Because the truth is, I am no Pollyanna. The world with all its sorrows, injustices, and acts of cruelty weighs heavily on me. Just some a small dose of mercy is what I seek here each week. Just some moments to be a flotation device in rough seas. Something to anchor me as I steadily discover the ways I can find my good work in the world.
One Good Thing: Gratitude.
Front Yard Gardens
So, let me tell you about Front Yard Gardens. This is a concrete example of how the Work that Reconnects has created positive change in my life and, I daresay, the lives of others.
A few years ago, my spouse and I attended one of Joanna’s Work that Reconnects workshops. When we reached step 3, Seeing with New Eyes, we pondered together what tools we had that could create some positive change in our world. We realized that one thing we had was a sunny front yard. In our neighborhood, so many houses are surrounded by trees and, consequently, shade. So, we created a community garden on our front lawn. Now, five families, including ours, tend plots, and it all happens right outside my front door.

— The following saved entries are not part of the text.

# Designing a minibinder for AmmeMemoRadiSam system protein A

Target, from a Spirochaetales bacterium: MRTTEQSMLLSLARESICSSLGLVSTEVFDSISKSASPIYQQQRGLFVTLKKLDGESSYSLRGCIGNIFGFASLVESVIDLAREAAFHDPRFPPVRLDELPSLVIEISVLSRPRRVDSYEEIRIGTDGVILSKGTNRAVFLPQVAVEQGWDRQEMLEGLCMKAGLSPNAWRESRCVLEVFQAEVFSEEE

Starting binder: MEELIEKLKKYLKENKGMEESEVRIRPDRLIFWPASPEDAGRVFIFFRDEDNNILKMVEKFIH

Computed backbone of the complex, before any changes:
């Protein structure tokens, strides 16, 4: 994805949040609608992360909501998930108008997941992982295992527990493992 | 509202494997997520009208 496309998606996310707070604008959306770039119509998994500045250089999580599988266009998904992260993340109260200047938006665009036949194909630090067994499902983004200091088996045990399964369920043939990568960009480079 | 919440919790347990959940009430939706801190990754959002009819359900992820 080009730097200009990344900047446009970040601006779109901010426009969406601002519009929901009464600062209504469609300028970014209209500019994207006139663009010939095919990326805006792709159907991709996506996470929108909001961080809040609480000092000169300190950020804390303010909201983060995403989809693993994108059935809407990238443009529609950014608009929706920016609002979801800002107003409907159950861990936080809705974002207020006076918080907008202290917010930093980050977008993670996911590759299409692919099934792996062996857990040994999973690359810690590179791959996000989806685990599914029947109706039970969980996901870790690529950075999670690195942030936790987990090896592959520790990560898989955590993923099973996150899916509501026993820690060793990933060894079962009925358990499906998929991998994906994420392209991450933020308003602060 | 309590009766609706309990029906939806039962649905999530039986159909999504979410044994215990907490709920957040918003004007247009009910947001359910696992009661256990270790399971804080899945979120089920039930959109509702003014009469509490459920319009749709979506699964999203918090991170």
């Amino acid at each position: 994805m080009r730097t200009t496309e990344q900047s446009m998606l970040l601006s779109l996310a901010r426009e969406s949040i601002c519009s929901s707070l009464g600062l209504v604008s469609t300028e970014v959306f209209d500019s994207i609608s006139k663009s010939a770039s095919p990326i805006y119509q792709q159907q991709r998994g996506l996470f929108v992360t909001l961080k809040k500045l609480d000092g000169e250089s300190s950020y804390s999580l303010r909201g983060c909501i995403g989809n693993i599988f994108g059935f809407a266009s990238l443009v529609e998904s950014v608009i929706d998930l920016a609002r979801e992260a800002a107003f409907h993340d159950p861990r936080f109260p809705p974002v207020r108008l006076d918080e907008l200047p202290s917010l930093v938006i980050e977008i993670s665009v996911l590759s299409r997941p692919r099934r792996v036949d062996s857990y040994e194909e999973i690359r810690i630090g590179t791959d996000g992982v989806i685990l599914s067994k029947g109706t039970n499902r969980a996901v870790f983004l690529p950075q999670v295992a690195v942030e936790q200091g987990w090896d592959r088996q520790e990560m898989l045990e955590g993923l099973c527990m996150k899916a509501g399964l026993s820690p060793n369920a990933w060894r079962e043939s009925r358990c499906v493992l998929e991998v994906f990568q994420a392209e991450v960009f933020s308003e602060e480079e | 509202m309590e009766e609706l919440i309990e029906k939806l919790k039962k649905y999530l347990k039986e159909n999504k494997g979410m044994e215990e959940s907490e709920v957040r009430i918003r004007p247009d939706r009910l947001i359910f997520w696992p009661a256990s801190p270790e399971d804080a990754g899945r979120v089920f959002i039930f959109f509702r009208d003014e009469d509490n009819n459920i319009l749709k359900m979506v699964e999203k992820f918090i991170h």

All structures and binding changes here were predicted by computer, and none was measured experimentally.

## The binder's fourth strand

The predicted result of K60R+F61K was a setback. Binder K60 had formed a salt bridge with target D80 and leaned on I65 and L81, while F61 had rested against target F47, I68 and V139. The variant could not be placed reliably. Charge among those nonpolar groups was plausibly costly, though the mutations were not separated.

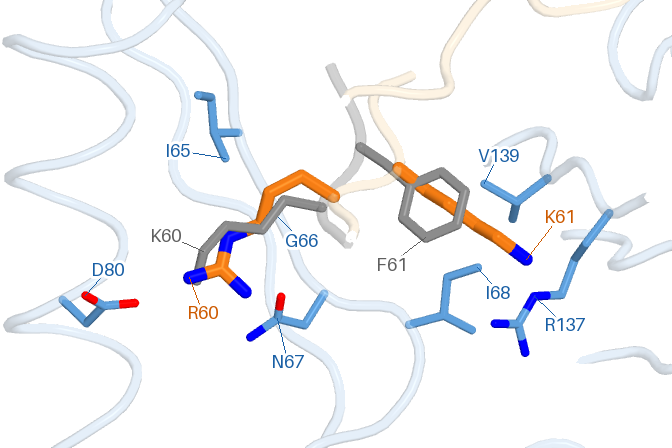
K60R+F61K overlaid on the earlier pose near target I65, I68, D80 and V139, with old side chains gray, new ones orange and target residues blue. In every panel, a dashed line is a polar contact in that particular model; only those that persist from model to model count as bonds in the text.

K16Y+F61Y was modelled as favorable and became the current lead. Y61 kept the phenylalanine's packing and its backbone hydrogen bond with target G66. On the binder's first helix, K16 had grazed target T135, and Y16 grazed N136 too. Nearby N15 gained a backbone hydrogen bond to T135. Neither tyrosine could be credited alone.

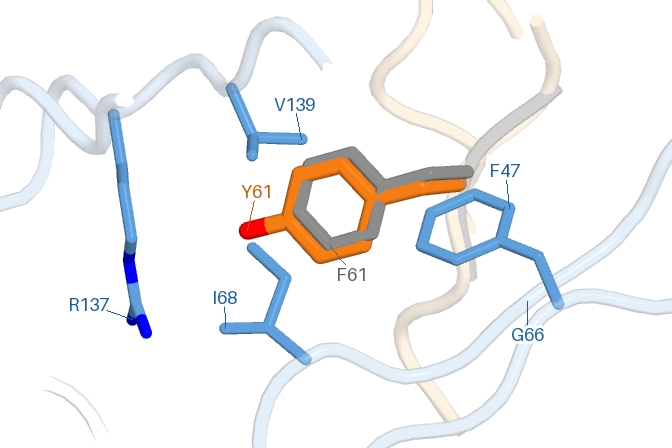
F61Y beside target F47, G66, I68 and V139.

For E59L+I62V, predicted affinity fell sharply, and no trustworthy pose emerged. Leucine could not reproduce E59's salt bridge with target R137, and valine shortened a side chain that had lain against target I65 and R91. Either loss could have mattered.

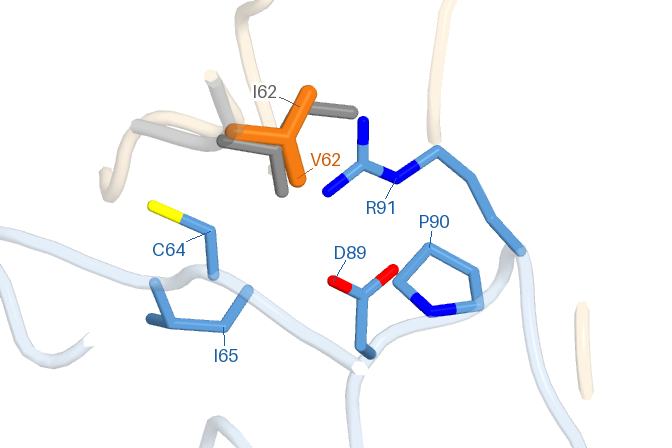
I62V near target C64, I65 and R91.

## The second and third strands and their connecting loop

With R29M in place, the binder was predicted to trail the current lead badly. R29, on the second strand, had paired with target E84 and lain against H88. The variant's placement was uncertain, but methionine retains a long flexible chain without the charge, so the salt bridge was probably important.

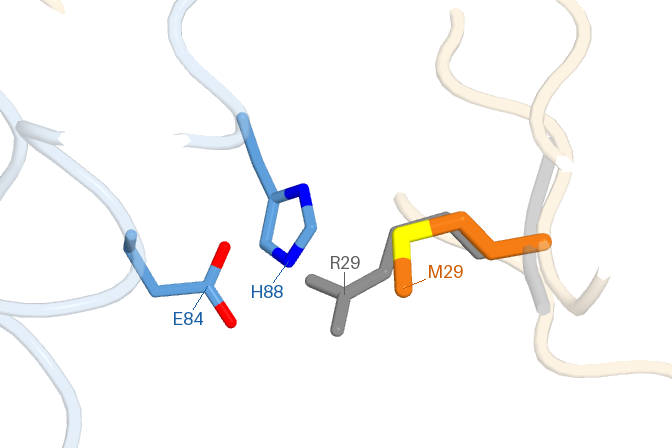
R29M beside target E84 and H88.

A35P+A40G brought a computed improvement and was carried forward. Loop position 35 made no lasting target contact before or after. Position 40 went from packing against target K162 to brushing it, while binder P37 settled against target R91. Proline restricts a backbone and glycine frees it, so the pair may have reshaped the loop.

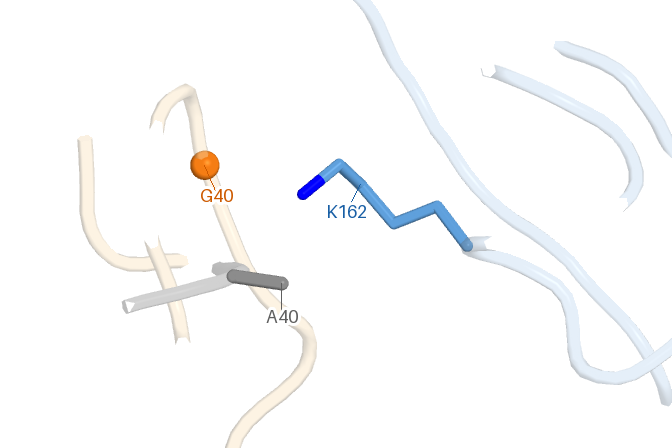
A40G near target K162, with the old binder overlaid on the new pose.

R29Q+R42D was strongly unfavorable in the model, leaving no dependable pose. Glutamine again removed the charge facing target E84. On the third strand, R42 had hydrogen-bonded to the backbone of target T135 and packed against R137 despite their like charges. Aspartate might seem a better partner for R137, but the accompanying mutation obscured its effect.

As I had imagined, Front Yard Gardens had an obvious positive impact on the neighbors who garden there. I could never have imagined, however, how far the positivity would spread. First of all, my own family reaps enormous benefit. In the warm months we see our neighbors frequently as they tend their gardens. Connections and friendships have deepened over time. This in a world where people don’t often even know who their neighbors are! I cannot even begin to tell you what a difference Front Yard Gardens meant to us in the early days of the pandemic. Back then, when nobody was supposed to socialize with anybody, I got to connect, in person, with my neighbors as they tended their garden beds in my own front yard.
But Front Yard Gardens creates a community that extends beyond the five families who sow and reap here. Countless people — neighbors and strangers out perambulating — stop to marvel at our gardens. I cannot take credit for everything, I explain, because this is a community garden, created to give neighbors with little sun in their yards a chance to garden. When people hear the story, they often stop to think of what things they might be able to do to build community where they are. Although I may never know the results of those reflections, I can see that at least a seed (pardon me) has been planted.
Front Yard Gardens may seem a small thing. And it is a small thing. But it is one good thing my spouse and I could do. The deer may have eaten most of our green beans, but, believe me, we have reaped so much more.
One good thing leads to another. That is my hope.
Love,
Sylvia
I LOVE that! Better plants than grass, I say. Hoping someday Americans get over their lawn fixation...!
I remember you once saying your grandmother encouraged you to pick the pansies in her garden. I can imagine you are the same kind of Grandma. (This year, by the way, I have one volunteer pansy plant in Front Yard Gardens...) LS
This is beautiful, Sylvia. Thank you.